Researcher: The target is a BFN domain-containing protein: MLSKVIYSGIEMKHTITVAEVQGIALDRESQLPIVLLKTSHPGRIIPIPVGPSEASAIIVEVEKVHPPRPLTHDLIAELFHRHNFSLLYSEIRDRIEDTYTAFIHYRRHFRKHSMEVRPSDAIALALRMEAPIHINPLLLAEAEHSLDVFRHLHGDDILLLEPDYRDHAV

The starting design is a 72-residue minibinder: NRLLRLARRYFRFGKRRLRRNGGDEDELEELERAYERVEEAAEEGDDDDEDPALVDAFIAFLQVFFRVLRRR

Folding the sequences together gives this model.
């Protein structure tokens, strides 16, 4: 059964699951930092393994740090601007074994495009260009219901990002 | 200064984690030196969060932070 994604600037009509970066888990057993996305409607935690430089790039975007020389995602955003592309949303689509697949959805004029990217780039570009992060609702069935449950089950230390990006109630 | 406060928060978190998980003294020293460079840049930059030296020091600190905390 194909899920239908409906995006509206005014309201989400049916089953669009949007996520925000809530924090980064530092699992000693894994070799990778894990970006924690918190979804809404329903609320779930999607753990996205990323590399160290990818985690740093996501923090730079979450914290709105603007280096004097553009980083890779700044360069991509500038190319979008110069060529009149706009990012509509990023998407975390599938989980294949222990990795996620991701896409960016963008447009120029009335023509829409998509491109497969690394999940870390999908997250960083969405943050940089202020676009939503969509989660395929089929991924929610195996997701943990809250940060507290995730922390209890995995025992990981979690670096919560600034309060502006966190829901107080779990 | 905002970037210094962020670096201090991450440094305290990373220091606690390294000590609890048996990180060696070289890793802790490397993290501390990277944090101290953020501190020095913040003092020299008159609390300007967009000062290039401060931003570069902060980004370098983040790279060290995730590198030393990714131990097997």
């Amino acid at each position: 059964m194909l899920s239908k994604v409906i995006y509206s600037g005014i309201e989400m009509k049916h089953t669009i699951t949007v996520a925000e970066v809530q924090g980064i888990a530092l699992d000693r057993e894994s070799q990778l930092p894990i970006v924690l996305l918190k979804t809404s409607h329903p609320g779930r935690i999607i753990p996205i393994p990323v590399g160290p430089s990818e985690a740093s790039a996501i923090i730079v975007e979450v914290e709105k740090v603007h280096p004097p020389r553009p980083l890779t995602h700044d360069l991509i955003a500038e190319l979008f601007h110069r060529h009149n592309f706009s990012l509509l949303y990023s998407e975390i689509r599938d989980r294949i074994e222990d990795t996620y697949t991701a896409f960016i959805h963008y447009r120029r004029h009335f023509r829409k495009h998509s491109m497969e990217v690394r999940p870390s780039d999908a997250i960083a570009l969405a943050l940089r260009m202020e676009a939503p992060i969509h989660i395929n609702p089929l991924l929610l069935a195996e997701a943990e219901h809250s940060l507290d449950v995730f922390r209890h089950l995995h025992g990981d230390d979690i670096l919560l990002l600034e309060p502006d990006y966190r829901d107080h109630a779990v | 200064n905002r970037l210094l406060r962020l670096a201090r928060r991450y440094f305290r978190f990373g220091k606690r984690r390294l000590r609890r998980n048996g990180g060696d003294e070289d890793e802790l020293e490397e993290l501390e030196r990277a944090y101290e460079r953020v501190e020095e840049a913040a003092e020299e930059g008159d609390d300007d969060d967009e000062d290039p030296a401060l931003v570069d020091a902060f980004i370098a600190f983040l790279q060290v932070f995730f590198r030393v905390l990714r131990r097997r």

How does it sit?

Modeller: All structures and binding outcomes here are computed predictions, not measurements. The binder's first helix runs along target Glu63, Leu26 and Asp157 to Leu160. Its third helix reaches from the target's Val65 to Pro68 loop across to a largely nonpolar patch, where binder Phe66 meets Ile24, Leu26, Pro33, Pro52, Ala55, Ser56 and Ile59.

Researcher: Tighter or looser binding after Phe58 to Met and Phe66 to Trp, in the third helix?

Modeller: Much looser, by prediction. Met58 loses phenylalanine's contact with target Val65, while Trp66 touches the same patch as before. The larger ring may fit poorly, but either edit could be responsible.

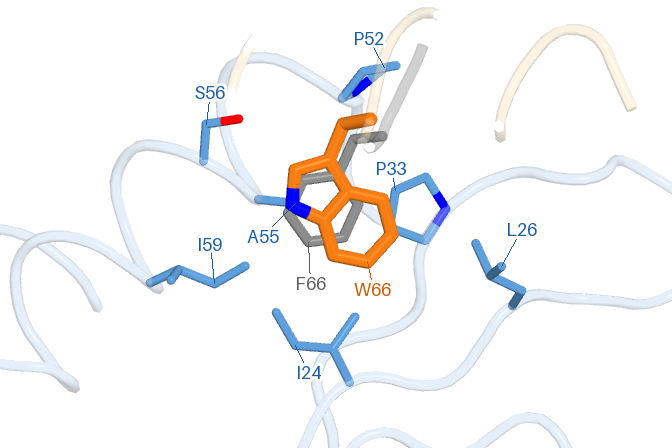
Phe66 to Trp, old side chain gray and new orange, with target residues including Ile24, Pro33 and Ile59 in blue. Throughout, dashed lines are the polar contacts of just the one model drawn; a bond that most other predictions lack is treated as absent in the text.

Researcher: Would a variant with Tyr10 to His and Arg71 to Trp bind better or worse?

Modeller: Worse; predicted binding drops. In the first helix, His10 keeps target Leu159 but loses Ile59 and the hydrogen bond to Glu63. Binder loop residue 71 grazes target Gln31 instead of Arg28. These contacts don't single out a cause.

=-=-=-=-=

Output exactly the lines of the material above from the one containing "The starting design" up to and including the one containing "Folding the sequences".

The starting design is a 72-residue minibinder: NRLLRLARRYFRFGKRRLRRNGGDEDELEELERAYERVEEAAEEGDDDDEDPALVDAFIAFLQVFFRVLRRR

Folding the sequences together gives this model.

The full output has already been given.